• _WHAT YOU WILL DO_
Every line in the data below that has the word "near" should be returned.

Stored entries
════

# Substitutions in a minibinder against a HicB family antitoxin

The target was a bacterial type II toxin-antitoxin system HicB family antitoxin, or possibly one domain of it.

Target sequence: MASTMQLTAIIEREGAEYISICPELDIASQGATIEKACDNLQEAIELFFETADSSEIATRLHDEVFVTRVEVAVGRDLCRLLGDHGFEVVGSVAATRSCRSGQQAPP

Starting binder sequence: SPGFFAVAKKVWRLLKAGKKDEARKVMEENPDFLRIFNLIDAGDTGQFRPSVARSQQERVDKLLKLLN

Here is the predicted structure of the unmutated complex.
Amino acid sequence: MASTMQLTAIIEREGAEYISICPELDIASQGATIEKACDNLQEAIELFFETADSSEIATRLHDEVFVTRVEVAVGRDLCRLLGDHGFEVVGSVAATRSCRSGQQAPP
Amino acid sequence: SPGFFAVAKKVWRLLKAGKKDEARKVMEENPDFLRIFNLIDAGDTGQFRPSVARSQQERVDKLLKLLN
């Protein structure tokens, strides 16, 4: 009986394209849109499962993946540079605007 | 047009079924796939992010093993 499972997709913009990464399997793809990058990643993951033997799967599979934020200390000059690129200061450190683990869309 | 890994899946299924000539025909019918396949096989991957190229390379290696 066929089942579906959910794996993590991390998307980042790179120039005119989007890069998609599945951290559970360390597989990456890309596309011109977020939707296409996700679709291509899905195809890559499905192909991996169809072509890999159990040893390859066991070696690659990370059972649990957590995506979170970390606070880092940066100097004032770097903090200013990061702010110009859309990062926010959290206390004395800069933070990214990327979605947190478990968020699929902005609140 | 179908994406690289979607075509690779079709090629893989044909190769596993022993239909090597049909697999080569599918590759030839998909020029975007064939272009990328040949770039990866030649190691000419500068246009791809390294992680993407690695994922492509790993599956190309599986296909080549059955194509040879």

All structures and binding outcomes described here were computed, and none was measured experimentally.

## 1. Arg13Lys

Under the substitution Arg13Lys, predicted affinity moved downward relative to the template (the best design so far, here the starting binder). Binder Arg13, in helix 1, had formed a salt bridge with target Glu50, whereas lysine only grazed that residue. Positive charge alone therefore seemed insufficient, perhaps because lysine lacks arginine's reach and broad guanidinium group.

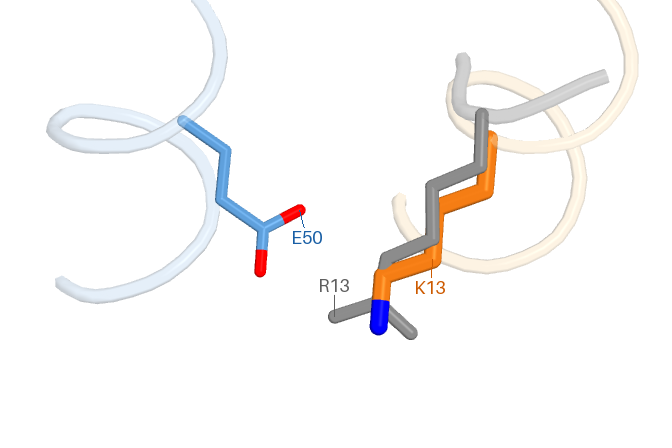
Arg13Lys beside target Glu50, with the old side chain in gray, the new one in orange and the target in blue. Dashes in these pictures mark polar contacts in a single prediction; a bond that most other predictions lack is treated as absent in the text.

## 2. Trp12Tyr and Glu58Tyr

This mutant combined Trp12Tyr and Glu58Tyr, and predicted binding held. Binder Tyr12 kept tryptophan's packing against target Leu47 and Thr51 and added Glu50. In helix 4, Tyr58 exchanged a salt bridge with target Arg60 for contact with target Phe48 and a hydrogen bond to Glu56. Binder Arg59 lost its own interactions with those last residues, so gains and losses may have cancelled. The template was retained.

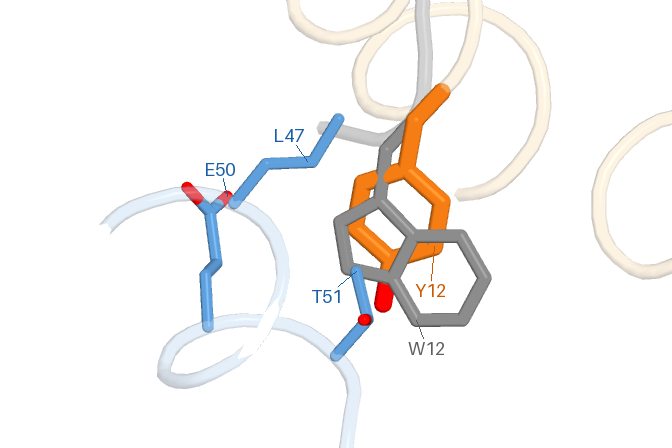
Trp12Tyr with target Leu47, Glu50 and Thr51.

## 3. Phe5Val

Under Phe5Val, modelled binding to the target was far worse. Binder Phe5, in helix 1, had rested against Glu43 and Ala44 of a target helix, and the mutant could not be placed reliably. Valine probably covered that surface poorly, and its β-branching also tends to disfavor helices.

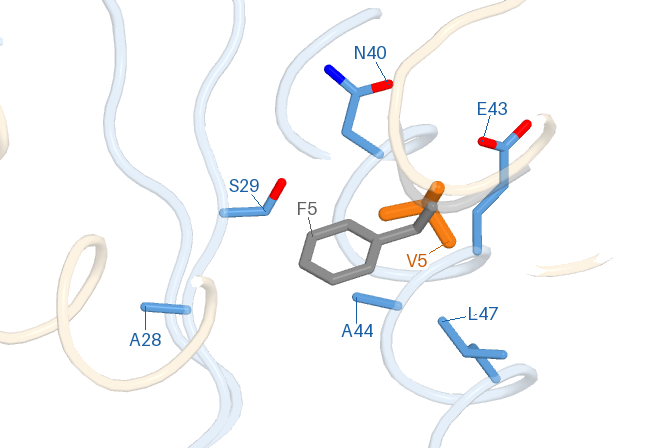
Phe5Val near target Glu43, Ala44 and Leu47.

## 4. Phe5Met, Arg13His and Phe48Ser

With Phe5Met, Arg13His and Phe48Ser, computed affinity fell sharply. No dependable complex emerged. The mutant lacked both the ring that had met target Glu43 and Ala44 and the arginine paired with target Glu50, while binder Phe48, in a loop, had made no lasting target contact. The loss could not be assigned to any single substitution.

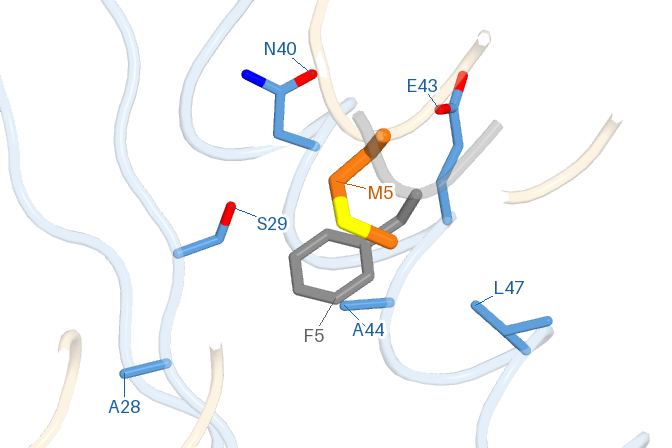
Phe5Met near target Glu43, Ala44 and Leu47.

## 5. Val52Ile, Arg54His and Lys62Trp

════

• _RESPONSE AREA_
Phe5Val near target Glu43, Ala44 and Leu47.
Phe5Met near target Glu43, Ala44 and Leu47.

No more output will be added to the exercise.